说是按背,阮仲嘉却没有如预期般转过身,而是将骆应雯两手从自己脸上取下来摇了摇,然后牵着人走。
骆应雯跟在后面,短短的距离心里涌起无数疑问,就在推开浴室门那一瞬间,手下意识紧了紧,成功让阮仲嘉停下了脚步。
“怎么啦?”阮仲嘉问。
“要做什么?”
“不是说好了帮我按背吗?”
骆应雯语带迟疑:“你趴在沙发上,我帮你按?”
阮仲嘉抿了抿嘴:“今天一整天都精神紧张,已经快累死了,你顺便帮我搓一搓背吧,好不好?”
好是好的,只是骆应雯没想到会是今晚。
毕竟接下来还有十几场演出,他不想阮仲嘉太累,想了想劝道:“等你这次公演完了,我们再……好吗?”
没想到阮仲嘉噗嗤一声笑出来,抬脸看他,一脸揶揄:“你在想什么呀?我就是想让你帮忙搓搓背而已,家里又没有精油,干巴巴地按多疼呀,还不如洗澡的时候顺便按了。”
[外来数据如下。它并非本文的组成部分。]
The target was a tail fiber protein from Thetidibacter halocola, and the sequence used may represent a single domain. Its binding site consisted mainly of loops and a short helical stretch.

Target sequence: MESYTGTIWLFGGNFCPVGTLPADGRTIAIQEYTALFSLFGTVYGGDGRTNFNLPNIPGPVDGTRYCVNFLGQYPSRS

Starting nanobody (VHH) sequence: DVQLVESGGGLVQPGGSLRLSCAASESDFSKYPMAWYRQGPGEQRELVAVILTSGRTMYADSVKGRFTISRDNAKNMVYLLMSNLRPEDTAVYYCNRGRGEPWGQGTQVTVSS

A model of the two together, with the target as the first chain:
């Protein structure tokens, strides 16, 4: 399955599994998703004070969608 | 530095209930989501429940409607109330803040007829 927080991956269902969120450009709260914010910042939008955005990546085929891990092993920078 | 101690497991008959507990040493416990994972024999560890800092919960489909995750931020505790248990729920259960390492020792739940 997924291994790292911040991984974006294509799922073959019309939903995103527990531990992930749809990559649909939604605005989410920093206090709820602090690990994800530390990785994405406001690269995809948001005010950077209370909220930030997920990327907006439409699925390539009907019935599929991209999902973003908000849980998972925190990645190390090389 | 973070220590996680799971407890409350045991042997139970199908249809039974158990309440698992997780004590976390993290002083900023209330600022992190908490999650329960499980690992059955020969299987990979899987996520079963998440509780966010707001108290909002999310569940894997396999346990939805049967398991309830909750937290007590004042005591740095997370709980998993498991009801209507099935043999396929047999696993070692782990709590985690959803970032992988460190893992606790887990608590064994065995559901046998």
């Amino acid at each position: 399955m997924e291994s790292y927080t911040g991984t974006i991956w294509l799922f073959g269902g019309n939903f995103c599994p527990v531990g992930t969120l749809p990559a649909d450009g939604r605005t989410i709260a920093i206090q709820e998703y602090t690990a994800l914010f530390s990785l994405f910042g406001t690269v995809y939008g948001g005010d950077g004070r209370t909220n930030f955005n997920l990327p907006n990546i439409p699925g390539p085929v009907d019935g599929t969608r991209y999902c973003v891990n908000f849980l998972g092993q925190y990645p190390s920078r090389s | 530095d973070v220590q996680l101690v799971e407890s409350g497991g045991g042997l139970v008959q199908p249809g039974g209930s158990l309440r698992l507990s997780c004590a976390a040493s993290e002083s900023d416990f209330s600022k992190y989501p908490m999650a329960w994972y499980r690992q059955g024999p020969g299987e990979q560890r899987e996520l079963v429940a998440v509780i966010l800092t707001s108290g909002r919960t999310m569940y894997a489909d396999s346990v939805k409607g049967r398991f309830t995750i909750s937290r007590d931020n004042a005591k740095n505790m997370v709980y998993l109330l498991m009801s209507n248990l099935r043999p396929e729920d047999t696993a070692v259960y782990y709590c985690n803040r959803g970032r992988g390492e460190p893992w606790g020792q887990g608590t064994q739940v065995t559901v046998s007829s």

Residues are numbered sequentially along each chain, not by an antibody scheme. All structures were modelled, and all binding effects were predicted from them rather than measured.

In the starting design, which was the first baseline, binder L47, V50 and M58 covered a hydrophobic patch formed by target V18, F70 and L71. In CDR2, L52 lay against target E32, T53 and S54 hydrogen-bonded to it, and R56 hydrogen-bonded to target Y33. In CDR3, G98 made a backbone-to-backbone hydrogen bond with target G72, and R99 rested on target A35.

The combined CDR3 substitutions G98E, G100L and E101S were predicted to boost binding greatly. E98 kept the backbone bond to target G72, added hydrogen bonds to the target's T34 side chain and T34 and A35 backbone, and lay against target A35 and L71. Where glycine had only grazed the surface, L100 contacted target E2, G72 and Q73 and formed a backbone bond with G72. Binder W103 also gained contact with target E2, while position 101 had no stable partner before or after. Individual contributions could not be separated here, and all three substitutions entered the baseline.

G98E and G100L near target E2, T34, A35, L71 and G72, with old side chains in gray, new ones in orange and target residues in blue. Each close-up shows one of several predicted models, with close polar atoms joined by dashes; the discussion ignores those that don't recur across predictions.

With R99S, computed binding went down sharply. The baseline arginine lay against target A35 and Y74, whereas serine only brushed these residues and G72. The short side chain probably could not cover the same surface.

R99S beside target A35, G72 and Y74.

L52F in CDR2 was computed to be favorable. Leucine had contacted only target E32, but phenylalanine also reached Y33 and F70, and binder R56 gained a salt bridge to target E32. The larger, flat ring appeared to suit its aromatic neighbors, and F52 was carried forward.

骆应雯一时语塞,也不知道是不是自己想多了,但是看阮仲嘉的表情,又暗暗狐疑。
豪宅的浴室宽敞,淋浴间容纳两个人绰绰有余。
骆应雯本就是帮忙搓背的,只有阮仲嘉小心翼翼在脱上半身的衣服。
暖光灯下,靠近右肩的部分却有一大片淤青,大概有些时日,边缘开始散瘀,自中心向边缘逐渐褪成胆黄,附在细腻肌肤上却还是触目惊心,骆应雯也忘了自己刚刚的口干舌燥。连忙问:“这是怎么了?”